To evaluate the outcomes, reflux resolution, urinary retention, and complications associated with bilateral RALUR-EV for primary VUR using the LUAA Gundeti technique in pediatric patients.
A retrospective study was conducted at a single academic center, involving 34 consecutive pediatric patients who underwent RALUR-EV for bilateral VUR management between December 2008 and December 2022. The study included only patients who were evaluated with postoperative voiding cystourethrogram (VCUG).
The LUAA extravesical ureteral reimplantation technique was performed, involving the identification and mobilization of the ureter, creation of a peritoneal window, dissection close to the neurovascular bundle, Y dissection at the ureterovesical junction, detrusorotomy, detrusorrhaphy with advential inclusion, and apical alignment suture.
The primary outcome was radiographic resolution of VUR on VCUG. The secondary outcomes included urinary retention and Clavien-Dindo grade III complications.
The overall radiographic resolution rate was 85.2%, with success rates of 76.7%, 75%, and 96.7% across the three distinct patient cohorts. The overall Clavien-Dindo grade III complication rate was 5.8%, and transient urinary retention was 8.8%. Resolution of urinary retention occurred within 7-28 d. The study's limitations include the small sample size, single-center design, and retrospective nature.

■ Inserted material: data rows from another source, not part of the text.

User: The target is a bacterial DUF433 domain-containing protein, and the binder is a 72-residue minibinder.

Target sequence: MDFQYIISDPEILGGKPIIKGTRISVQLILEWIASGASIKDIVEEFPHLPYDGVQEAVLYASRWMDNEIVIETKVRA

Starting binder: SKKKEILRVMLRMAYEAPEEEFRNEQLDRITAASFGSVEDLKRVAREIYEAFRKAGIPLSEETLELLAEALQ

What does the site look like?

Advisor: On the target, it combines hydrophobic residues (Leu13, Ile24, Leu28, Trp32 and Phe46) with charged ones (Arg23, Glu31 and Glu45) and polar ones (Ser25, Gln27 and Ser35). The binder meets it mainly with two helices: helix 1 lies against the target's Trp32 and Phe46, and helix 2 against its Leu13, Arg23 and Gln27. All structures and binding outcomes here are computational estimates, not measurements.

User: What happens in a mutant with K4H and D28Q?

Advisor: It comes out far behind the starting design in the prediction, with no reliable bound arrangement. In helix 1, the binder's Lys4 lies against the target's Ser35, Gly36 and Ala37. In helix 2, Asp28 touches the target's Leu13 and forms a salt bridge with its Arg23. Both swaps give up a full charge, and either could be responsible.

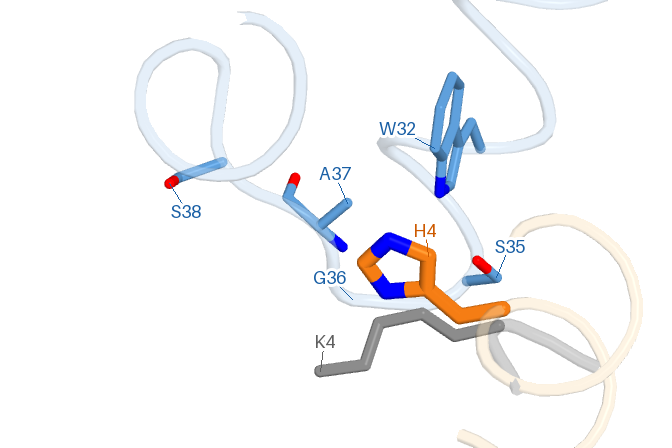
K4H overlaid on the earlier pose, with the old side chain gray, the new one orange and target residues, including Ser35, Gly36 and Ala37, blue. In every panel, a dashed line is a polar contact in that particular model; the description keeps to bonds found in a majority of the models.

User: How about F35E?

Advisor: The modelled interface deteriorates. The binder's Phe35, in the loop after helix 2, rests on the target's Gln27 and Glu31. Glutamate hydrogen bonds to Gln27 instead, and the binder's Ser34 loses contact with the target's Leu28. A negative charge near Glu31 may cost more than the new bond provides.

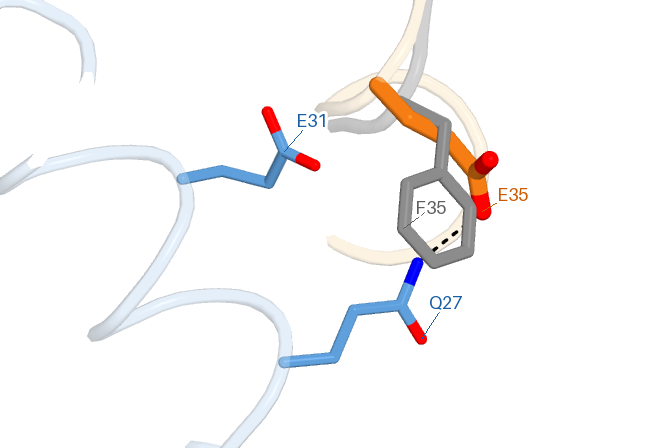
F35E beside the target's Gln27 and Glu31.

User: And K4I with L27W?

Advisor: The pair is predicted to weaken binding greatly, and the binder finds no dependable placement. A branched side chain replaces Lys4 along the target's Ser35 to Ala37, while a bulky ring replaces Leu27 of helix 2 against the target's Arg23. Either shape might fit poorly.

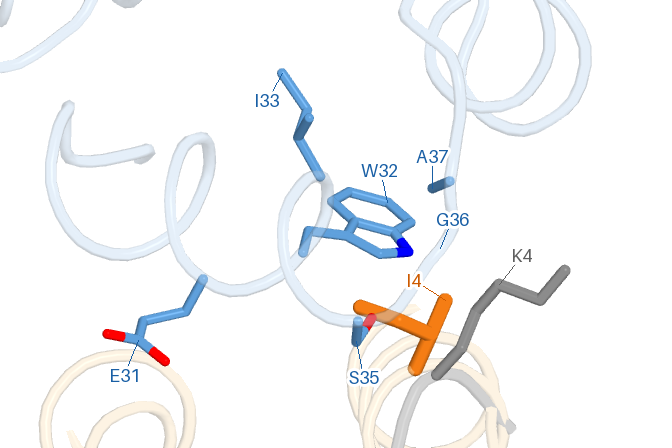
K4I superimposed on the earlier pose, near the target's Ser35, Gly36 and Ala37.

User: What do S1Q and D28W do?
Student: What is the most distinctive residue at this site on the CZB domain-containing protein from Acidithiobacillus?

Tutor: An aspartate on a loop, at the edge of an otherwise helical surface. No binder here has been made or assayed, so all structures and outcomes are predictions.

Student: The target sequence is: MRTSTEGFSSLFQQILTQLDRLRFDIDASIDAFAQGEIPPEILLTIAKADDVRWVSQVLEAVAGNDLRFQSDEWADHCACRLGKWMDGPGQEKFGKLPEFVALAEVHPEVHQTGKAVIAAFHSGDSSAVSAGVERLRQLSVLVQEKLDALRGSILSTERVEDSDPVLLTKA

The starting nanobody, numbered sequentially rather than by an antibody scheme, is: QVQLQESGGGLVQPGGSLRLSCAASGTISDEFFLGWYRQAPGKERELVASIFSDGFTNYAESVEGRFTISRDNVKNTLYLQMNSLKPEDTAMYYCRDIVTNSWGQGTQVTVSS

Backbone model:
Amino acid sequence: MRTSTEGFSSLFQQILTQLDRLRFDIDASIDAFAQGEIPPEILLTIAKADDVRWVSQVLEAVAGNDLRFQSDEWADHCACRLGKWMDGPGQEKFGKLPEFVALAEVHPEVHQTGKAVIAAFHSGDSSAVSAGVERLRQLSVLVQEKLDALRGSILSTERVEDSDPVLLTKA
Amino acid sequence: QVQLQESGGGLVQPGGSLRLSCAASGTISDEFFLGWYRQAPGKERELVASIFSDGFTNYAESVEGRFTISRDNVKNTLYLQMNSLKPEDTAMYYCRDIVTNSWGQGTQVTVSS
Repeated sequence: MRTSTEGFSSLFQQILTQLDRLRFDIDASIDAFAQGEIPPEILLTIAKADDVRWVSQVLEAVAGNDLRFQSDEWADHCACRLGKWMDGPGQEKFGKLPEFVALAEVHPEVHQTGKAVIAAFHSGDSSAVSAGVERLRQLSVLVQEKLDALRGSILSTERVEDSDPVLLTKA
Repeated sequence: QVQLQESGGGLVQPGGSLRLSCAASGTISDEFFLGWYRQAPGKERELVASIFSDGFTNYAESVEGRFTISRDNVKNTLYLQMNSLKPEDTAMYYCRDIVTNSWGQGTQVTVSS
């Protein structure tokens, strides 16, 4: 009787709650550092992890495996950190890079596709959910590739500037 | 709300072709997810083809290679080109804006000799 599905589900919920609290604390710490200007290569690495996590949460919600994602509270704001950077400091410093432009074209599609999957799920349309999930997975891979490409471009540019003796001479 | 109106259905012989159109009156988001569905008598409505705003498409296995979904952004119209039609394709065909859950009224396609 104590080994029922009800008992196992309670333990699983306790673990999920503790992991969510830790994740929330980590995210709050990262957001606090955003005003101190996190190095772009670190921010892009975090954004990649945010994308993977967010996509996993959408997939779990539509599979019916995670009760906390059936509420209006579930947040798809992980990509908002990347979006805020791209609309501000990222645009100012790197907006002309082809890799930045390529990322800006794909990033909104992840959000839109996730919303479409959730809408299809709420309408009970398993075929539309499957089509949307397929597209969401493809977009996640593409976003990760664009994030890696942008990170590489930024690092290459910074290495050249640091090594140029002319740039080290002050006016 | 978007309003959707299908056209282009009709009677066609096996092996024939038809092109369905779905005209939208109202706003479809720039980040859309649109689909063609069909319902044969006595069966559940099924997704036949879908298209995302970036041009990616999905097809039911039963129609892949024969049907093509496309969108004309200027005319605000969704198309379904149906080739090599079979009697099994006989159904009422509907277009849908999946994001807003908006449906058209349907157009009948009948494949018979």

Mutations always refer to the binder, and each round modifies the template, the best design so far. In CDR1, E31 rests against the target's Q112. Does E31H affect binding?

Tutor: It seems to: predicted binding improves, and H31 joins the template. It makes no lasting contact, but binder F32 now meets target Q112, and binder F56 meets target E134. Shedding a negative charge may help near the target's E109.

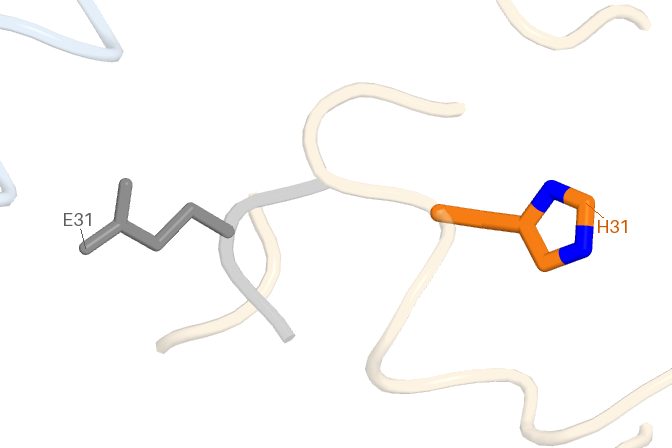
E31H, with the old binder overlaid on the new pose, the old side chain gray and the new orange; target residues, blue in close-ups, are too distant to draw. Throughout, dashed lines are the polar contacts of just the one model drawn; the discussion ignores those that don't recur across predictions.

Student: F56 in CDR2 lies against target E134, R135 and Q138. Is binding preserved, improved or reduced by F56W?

The LUAA technique demonstrates sustainable outcomes for VUR resolution with a low incidence of transient urinary retention and complications. A thorough understanding of pelvic anatomy is essential for successful dissection and minimization of the risk of complications. Further studies are needed to evaluate the effectiveness of different approaches in reducing the incidence of transient urinary retention following bilateral extravesical reimplantation.

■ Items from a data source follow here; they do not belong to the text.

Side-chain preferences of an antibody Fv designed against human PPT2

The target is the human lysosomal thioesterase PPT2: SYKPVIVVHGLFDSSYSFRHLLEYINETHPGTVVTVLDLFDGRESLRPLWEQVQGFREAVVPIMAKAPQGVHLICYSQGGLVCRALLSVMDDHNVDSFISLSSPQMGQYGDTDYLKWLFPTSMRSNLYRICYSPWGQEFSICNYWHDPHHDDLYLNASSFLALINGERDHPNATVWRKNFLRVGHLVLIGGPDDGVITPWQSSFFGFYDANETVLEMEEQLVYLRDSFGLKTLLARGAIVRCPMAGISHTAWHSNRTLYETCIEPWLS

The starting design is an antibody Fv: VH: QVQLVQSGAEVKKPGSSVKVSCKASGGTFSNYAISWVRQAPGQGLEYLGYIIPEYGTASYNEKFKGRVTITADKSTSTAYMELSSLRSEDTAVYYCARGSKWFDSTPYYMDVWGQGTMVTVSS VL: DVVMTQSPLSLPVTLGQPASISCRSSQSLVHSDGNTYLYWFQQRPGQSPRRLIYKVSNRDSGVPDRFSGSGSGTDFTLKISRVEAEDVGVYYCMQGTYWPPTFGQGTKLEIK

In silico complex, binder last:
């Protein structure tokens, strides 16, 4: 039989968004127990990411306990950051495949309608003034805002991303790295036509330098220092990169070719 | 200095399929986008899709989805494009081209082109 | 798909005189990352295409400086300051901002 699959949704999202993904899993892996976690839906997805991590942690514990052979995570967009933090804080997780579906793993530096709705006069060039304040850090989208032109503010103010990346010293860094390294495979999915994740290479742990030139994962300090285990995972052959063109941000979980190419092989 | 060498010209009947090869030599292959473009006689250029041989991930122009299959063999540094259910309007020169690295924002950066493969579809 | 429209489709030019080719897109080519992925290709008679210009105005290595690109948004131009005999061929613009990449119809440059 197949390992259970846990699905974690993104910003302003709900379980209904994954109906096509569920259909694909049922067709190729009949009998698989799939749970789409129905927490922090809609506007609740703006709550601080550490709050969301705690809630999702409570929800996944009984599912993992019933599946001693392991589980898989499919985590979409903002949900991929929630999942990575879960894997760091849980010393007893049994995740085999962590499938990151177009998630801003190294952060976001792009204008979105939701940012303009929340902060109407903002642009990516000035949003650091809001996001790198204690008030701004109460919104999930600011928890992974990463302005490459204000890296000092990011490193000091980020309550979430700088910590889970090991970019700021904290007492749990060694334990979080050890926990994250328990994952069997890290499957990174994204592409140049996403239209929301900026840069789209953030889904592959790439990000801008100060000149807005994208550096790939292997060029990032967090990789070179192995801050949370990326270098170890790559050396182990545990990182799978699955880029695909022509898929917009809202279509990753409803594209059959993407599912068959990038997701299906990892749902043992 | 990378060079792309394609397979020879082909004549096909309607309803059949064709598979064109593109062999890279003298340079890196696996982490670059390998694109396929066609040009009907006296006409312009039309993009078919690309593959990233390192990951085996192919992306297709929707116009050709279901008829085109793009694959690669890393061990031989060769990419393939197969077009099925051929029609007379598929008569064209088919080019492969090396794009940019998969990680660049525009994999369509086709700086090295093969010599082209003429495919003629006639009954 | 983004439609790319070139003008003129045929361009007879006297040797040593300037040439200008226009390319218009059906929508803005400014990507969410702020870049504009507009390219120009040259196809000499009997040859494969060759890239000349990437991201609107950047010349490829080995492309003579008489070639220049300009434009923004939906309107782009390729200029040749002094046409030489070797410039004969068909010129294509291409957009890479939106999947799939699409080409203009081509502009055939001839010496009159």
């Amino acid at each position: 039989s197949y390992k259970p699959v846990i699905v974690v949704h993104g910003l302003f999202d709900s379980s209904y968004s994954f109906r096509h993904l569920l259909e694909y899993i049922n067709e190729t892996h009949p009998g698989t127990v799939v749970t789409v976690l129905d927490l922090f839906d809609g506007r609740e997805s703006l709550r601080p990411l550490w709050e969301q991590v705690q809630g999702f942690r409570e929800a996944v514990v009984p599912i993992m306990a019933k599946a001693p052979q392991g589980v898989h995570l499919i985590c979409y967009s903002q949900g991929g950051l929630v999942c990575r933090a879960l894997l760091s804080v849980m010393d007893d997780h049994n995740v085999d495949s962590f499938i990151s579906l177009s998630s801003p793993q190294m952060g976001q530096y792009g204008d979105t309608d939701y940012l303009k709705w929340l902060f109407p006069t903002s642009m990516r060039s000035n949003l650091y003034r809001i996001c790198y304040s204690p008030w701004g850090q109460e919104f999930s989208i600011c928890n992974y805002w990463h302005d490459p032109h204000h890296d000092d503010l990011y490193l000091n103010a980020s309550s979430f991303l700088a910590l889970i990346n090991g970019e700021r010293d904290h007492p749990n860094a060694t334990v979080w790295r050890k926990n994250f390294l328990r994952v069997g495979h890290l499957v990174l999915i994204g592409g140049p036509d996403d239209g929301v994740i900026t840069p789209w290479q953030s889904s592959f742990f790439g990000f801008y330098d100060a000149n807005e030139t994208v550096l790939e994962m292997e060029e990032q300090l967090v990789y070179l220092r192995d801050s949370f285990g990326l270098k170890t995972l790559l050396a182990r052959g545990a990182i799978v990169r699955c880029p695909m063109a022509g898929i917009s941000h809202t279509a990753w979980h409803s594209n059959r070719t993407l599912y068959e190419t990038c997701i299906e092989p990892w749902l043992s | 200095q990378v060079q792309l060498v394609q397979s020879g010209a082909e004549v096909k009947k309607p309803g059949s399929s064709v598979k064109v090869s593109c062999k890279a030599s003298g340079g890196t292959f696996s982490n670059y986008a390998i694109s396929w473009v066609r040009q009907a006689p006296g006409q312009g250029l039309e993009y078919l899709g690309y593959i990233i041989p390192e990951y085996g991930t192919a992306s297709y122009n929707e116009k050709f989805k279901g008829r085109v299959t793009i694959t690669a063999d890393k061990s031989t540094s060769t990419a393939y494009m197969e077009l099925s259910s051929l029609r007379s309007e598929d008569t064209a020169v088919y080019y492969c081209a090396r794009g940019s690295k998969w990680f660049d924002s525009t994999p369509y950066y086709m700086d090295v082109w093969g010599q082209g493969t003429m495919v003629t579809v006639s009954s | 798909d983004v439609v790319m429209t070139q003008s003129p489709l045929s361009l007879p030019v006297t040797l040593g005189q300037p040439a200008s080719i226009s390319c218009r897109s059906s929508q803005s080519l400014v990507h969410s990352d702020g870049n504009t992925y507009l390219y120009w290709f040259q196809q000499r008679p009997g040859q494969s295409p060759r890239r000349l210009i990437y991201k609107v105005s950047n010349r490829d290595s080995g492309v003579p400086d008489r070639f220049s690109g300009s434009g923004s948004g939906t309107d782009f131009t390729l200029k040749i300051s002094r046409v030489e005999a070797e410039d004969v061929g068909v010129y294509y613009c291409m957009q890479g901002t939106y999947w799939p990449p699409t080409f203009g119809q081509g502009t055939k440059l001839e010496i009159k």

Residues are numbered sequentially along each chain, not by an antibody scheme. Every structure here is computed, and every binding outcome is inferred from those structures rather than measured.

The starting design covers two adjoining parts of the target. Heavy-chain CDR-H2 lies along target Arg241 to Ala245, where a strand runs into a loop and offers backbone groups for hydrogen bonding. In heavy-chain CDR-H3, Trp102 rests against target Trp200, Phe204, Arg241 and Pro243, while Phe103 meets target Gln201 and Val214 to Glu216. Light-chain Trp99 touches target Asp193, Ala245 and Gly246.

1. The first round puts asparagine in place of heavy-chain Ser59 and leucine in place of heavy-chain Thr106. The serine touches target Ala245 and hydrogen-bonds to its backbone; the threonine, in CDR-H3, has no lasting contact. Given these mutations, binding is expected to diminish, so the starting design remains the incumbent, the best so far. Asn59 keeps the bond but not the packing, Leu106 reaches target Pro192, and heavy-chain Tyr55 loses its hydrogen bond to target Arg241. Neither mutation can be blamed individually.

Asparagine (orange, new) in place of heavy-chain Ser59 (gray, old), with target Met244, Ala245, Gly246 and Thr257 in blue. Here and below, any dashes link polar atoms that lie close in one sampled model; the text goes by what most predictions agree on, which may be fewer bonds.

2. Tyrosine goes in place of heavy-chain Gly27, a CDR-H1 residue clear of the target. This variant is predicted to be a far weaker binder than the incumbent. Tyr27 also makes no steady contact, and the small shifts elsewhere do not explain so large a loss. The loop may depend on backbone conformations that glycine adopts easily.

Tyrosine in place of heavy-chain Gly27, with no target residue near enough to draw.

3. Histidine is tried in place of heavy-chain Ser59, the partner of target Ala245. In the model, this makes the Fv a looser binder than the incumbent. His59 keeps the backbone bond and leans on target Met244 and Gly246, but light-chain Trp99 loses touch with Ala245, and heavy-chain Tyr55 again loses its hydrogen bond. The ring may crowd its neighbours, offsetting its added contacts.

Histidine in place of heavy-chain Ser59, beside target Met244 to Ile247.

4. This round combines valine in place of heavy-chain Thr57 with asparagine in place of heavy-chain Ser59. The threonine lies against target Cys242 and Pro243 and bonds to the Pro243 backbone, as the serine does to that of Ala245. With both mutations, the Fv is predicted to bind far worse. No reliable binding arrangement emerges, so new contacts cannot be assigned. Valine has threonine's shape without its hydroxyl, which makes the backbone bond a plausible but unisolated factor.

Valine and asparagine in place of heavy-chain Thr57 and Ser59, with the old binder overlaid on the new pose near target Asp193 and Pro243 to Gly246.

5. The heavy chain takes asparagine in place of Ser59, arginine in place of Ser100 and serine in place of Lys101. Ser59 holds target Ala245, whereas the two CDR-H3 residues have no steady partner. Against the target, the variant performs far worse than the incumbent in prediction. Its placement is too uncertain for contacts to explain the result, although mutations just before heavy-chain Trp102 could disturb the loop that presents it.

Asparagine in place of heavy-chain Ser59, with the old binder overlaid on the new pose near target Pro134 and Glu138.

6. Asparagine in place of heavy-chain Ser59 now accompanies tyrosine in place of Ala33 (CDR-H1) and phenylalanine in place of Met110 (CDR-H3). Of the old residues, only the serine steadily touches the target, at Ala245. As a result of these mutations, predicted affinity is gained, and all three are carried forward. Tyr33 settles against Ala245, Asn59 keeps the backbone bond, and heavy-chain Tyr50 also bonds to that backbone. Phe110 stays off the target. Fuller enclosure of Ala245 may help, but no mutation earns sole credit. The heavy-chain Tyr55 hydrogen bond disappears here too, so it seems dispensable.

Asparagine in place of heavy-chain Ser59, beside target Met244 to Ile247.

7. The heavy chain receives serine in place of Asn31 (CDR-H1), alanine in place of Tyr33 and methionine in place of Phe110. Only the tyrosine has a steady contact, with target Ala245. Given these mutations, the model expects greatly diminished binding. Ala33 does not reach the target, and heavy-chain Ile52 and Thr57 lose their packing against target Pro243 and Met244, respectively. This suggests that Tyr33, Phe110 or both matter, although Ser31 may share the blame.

In this study, we examined the results of the Gundeti LUAA surgical technique for treating primary vesicoureteral reflux in children. We identified various essential modifications that increase the likelihood of achieving favorable outcomes.

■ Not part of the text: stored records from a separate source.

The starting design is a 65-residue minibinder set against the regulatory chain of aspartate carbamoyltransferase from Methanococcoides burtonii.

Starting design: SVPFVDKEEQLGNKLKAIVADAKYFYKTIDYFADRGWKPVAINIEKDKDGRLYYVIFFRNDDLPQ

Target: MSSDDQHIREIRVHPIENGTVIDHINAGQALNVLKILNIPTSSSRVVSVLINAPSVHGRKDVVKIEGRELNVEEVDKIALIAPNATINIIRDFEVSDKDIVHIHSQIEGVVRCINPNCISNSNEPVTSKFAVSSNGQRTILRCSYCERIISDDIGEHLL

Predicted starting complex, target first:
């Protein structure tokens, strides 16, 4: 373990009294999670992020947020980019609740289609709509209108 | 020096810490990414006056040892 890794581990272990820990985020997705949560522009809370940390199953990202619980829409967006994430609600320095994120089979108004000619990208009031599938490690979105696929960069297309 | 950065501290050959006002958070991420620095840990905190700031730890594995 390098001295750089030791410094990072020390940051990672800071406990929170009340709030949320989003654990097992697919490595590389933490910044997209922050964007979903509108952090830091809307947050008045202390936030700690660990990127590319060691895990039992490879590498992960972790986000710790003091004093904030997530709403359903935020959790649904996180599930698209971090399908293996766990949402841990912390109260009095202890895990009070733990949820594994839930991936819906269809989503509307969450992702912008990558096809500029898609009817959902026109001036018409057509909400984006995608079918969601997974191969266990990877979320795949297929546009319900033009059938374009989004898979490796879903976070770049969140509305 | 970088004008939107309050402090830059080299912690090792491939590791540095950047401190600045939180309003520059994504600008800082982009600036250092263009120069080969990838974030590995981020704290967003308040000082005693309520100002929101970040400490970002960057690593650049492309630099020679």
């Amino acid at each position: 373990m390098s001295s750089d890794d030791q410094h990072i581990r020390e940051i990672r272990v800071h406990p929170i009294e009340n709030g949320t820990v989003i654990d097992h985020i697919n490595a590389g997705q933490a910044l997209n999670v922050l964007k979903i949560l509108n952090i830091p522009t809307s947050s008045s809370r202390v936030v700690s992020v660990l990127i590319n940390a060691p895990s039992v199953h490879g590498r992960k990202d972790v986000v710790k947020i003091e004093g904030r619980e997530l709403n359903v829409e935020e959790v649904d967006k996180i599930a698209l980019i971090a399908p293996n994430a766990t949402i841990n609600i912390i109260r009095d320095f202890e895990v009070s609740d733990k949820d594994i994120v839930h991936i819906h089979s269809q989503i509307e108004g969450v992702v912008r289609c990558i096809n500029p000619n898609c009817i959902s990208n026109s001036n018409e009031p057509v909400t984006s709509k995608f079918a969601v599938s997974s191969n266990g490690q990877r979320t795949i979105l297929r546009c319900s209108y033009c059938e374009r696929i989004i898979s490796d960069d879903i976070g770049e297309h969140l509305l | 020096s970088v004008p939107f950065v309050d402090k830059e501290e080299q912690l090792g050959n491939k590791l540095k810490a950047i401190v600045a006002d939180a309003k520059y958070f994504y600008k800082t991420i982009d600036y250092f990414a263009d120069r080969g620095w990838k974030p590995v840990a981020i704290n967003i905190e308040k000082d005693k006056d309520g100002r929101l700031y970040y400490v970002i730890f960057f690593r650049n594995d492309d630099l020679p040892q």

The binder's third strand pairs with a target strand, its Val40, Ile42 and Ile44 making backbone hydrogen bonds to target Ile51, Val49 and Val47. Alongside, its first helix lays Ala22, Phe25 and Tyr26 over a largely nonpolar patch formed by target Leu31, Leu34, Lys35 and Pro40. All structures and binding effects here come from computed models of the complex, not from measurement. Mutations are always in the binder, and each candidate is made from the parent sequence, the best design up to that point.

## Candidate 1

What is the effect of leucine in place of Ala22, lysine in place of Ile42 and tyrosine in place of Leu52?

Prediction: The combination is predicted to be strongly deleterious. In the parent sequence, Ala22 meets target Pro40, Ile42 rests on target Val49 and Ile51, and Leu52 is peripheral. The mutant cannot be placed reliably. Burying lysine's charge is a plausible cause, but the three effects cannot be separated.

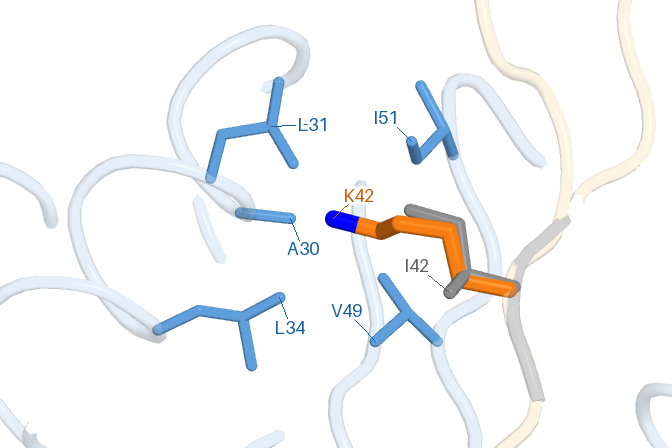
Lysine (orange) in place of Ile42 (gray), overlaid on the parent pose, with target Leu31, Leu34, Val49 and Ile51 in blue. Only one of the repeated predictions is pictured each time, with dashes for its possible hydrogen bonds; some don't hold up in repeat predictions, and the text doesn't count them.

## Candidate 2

输尿管再植术是小儿患者重度膀胱输尿管反流(VUR)的金标准治疗方法。采用LUAA技术的机器人辅助腹腔镜膀胱外输尿管再植术(RALUR-EV)已成为传统开放手术和腹腔镜手术矫正的可行替代方案。
评估在小儿患者中使用LUAA Gundeti技术进行双侧RALUR-EV治疗原发性VUR的疗效、反流缓解情况、尿潴留及并发症。
设计、地点和参与者:在一个单一学术中心进行了一项回顾性研究,纳入了2008年12月至2022年12月期间连续34例因双侧VUR接受RALUR-EV治疗的小儿患者。该研究仅纳入了术后进行排尿性膀胱尿道造影(VCUG)评估的患者。
采用LUAA膀胱外输尿管再植技术,包括输尿管的识别与游离、腹膜窗口的创建、靠近神经血管束的解剖、输尿管膀胱交界处的Y形解剖、逼尿肌切开、带外膜包埋的逼尿肌缝合以及顶端对齐缝合。
主要结局是VCUG上VUR的影像学缓解情况。次要结局包括尿潴留和Clavien-DindoⅢ级并发症。
总体影像学缓解率为85.2%,三个不同患者队列的成功率分别为76.7%、75%和96.7%。总体Clavien-DindoⅢ级并发症发生率为5.8%,短暂性尿潴留发生率为8.8%。尿潴留于7 - 28天内缓解。该研究的局限性包括样本量小、单中心设计以及回顾性研究性质。
LUAA技术在VUR缓解方面显示出可持续的疗效,短暂性尿潴留和并发症发生率低。全面了解盆腔解剖结构对于成功解剖和将并发症风险降至最低至关重要。需要进一步研究评估不同方法在降低双侧膀胱外再植术后短暂性尿潴留发生率方面的有效性。
在本研究中,我们检查了Gundeti LUAA手术技术治疗小儿原发性膀胱输尿管反流的结果。我们确定了各种有助于提高获得良好结局可能性的重要改进措施。